Это огромная армия. Ни один средневековый английский король не мог позволить себе войска и в 10 раз меньшего. Эта армия стала бездонной дырой для римской экономики. Население Британии составляло менее 5 % населения всей империи, и при этом десятая часть имперской военной мощи тратилась на то, чтобы удержать остров. Большая часть занималась не защитой северного вала, а подавлением волнений на оккупированной территории[88].
Страбон сомневался, что финансовые выгоды от оккупации Британии перевешивали затраты, и это при том, что он рассчитывал тратиться на один легион, а не на три.
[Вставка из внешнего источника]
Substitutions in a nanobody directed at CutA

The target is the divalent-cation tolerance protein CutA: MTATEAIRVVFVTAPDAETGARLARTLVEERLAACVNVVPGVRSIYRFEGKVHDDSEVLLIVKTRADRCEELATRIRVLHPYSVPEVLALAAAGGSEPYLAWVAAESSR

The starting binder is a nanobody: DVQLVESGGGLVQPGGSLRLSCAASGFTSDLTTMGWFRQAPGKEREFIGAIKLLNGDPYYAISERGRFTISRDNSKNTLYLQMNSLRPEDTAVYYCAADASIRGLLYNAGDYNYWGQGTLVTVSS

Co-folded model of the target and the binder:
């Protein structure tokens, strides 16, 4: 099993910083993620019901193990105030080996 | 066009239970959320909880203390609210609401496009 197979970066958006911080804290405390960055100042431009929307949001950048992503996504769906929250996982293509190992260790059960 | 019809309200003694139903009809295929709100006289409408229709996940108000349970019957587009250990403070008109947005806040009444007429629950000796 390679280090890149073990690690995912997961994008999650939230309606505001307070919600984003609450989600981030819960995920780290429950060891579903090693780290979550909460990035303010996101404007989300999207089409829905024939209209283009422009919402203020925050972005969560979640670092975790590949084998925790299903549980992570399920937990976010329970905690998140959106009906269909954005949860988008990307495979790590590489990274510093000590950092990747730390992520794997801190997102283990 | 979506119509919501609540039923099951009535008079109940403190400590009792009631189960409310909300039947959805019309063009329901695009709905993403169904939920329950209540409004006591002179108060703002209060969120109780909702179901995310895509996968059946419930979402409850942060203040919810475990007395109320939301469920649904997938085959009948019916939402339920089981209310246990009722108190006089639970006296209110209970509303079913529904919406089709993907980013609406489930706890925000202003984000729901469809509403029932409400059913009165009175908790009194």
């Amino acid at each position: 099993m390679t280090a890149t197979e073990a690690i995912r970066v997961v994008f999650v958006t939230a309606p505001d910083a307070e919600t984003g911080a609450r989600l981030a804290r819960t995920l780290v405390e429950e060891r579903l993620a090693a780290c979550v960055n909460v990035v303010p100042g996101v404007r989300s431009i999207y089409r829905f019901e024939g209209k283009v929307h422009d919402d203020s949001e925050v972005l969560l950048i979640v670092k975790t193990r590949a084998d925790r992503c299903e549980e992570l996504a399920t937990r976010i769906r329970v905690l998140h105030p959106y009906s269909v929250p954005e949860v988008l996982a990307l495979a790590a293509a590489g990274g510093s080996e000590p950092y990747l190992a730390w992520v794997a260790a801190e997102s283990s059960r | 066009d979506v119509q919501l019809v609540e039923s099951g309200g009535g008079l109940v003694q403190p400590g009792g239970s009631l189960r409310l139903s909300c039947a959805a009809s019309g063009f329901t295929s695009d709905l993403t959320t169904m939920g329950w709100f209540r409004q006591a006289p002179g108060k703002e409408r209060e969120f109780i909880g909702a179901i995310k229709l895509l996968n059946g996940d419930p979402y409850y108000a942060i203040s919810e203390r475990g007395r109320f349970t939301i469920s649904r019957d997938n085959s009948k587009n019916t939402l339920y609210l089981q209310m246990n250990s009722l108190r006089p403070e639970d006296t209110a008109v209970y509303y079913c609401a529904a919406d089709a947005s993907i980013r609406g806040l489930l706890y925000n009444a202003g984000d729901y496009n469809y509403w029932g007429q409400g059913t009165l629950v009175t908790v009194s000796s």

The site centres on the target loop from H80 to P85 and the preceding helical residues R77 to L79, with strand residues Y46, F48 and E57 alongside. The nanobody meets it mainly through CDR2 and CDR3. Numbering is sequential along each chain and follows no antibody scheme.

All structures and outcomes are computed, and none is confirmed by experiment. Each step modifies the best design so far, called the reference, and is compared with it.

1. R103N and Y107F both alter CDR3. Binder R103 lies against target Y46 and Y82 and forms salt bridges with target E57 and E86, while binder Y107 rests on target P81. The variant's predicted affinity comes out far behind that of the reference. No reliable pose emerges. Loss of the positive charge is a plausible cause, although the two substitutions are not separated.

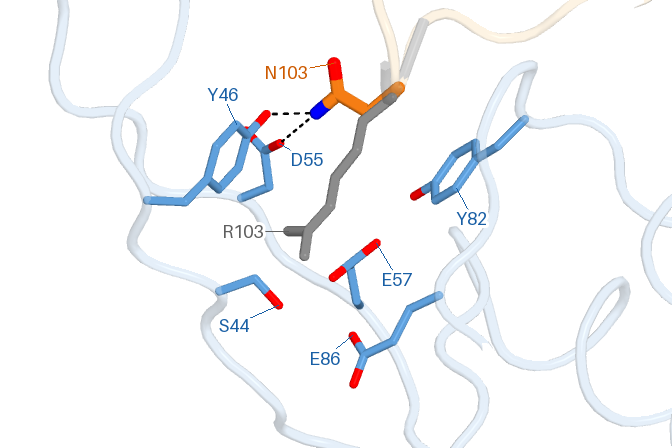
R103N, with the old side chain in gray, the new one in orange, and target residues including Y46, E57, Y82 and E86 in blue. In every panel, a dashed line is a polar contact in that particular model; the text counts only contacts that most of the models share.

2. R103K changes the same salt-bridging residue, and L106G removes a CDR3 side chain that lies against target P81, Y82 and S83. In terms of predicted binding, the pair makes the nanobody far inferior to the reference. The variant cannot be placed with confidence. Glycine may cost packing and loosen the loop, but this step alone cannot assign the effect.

Помимо платы солдатам и расходов на экипировку, армия нуждалась в огромном количестве продуктов, особенно пшеницы, которую десятилетиями приходилось ввозить в страну, поскольку издавна главным британским зерновым продуктом был ячмень (из него готовили сусло для пива и кашу, но римляне считали ячмень кормом для скота). Армии, кроме того, было нужно очень много животных. Подсчитано, что ежегодно оккупационным силам только в Северной Британии было необходимо 10 000 лошадей и 4000 мулов, плюс фураж, а также 12 000 телят на кожу для палаток и 2000 животных для жертвоприношений[89].
На все это Рим тратил уйму денег, а единственными, кто реально получал финансовые выгоды, были, похоже, сами варвары, вернее их вожди, которые занимались поставками для этой гигантской армии[90]. Рим тут был явно в убытке. Аппиан Александрийский писал примерно в 150 г.: «Римляне захватили большую и лучшую часть Британии, но оставшаяся часть их не заботила, потому что и оккупированные земли не были для них особо прибыльными»[91]. Так почему римлян интересовал этот беспокойный остров?
Одной из причин было серебро: римляне получали большое количество серебра из Британии. В течение шести лет после вторжения в 43 г. серебряные шахты на Мендипских холмах были выведены на максимальную производительность, и к 70 г. Британия стала крупнейшим поставщиком серебра в империю. Без британского серебра римской валютой стали бы ракушки. Свинец, из которого извлекали серебро, был тоже крайне важен. Свинцовые месторождения, которые были приписаны императору и отдельным легионам, были найдены опять-таки в районе Мендип. Римляне расходовали огромное количество свинца для гончарной глазури и производства стекла. Очень много свинца они ухитрились и проглотить. Хотя римляне и знали, что свинец опасен, они продолжали пользоваться свинцовыми сосудами для приготовления сиропа, которым подслащивали вино, и прочей посудой из свинца — для сладостей и соусов. Оказалось, что римляне извели так много свинца, что это стало причиной обширного загрязнения окружающей среды. Образцы из ледяной шапки Гренландии, из болот и озер Швеции, Швейцарии и Испании показывают огромный уровень загрязнения свинцом в римский период[92].